Start of Information supplied

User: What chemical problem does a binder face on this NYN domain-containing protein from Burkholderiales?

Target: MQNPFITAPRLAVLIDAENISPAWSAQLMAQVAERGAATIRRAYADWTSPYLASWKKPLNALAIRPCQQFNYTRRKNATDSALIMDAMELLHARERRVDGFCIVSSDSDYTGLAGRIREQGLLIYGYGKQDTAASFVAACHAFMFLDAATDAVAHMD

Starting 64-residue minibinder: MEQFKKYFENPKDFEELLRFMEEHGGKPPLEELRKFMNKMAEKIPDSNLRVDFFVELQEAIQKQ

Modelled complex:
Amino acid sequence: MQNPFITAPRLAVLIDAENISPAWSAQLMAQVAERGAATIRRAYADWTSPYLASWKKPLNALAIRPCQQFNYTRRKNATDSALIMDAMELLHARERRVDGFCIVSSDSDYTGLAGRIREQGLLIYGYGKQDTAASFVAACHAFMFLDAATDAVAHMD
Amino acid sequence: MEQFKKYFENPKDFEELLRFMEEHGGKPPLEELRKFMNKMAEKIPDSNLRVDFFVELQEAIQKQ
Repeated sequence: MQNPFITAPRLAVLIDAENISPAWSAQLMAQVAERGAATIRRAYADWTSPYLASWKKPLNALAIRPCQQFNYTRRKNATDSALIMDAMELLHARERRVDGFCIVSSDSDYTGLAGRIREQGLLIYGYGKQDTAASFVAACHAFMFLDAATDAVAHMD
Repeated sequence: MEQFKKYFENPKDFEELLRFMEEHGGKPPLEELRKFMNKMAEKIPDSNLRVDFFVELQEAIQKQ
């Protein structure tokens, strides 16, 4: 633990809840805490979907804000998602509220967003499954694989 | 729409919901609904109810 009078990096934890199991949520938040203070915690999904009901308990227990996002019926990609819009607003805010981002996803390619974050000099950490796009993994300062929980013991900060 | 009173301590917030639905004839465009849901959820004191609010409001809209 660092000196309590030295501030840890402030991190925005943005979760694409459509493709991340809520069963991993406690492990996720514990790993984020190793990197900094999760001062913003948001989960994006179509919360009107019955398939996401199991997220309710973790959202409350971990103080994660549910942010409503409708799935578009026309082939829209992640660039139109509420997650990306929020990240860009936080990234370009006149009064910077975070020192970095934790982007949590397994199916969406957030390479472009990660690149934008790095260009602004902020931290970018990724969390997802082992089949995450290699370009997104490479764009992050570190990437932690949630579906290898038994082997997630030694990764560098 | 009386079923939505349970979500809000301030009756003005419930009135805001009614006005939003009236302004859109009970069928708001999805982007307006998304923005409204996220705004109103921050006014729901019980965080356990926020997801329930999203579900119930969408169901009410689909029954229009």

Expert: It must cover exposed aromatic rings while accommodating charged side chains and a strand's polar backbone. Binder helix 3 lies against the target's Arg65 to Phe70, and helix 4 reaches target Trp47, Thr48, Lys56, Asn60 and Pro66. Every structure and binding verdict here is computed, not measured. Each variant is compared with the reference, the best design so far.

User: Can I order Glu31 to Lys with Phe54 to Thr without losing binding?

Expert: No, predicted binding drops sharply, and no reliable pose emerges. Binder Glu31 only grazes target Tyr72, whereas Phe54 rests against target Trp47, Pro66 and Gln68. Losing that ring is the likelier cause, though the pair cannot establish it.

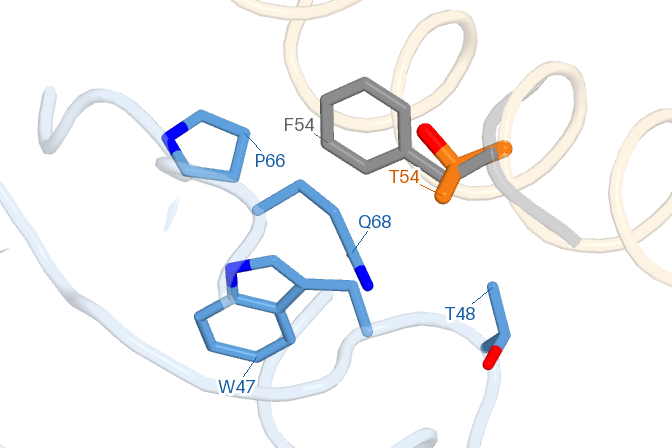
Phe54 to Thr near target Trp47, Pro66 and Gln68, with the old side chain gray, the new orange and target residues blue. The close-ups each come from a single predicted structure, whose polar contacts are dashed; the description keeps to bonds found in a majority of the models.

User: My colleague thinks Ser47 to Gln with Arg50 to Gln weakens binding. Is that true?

End of Information supplied

Work task
Leaving out the pictures, repeat the data above exactly.

Answer space
User: What chemical problem does a binder face on this NYN domain-containing protein from Burkholderiales?

Target: MQNPFITAPRLAVLIDAENISPAWSAQLMAQVAERGAATIRRAYADWTSPYLASWKKPLNALAIRPCQQFNYTRRKNATDSALIMDAMELLHARERRVDGFCIVSSDSDYTGLAGRIREQGLLIYGYGKQDTAASFVAACHAFMFLDAATDAVAHMD

Starting 64-residue minibinder: MEQFKKYFENPKDFEELLRFMEEHGGKPPLEELRKFMNKMAEKIPDSNLRVDFFVELQEAIQKQ

Modelled complex:
Amino acid sequence: MQNPFITAPRLAVLIDAENISPAWSAQLMAQVAERGAATIRRAYADWTSPYLASWKKPLNALAIRPCQQFNYTRRKNATDSALIMDAMELLHARERRVDGFCIVSSDSDYTGLAGRIREQGLLIYGYGKQDTAASFVAACHAFMFLDAATDAVAHMD
Amino acid sequence: MEQFKKYFENPKDFEELLRFMEEHGGKPPLEELRKFMNKMAEKIPDSNLRVDFFVELQEAIQKQ
Repeated sequence: MQNPFITAPRLAVLIDAENISPAWSAQLMAQVAERGAATIRRAYADWTSPYLASWKKPLNALAIRPCQQFNYTRRKNATDSALIMDAMELLHARERRVDGFCIVSSDSDYTGLAGRIREQGLLIYGYGKQDTAASFVAACHAFMFLDAATDAVAHMD
Repeated sequence: MEQFKKYFENPKDFEELLRFMEEHGGKPPLEELRKFMNKMAEKIPDSNLRVDFFVELQEAIQKQ
């Protein structure tokens, strides 16, 4: 633990809840805490979907804000998602509220967003499954694989 | 729409919901609904109810 009078990096934890199991949520938040203070915690999904009901308990227990996002019926990609819009607003805010981002996803390619974050000099950490796009993994300062929980013991900060 | 009173301590917030639905004839465009849901959820004191609010409001809209 660092000196309590030295501030840890402030991190925005943005979760694409459509493709991340809520069963991993406690492990996720514990790993984020190793990197900094999760001062913003948001989960994006179509919360009107019955398939996401199991997220309710973790959202409350971990103080994660549910942010409503409708799935578009026309082939829209992640660039139109509420997650990306929020990240860009936080990234370009006149009064910077975070020192970095934790982007949590397994199916969406957030390479472009990660690149934008790095260009602004902020931290970018990724969390997802082992089949995450290699370009997104490479764009992050570190990437932690949630579906290898038994082997997630030694990764560098 | 009386079923939505349970979500809000301030009756003005419930009135805001009614006005939003009236302004859109009970069928708001999805982007307006998304923005409204996220705004109103921050006014729901019980965080356990926020997801329930999203579900119930969408169901009410689909029954229009």

Expert: It must cover exposed aromatic rings while accommodating charged side chains and a strand's polar backbone. Binder helix 3 lies against the target's Arg65 to Phe70, and helix 4 reaches target Trp47, Thr48, Lys56, Asn60 and Pro66. Every structure and binding verdict here is computed, not measured. Each variant is compared with the reference, the best design so far.

User: Can I order Glu31 to Lys with Phe54 to Thr without losing binding?

Expert: No, predicted binding drops sharply, and no reliable pose emerges. Binder Glu31 only grazes target Tyr72, whereas Phe54 rests against target Trp47, Pro66 and Gln68. Losing that ring is the likelier cause, though the pair cannot establish it.

Phe54 to Thr near target Trp47, Pro66 and Gln68, with the old side chain gray, the new orange and target residues blue. The close-ups each come from a single predicted structure, whose polar contacts are dashed; the description keeps to bonds found in a majority of the models.

User: My colleague thinks Ser47 to Gln with Arg50 to Gln weakens binding. Is that true?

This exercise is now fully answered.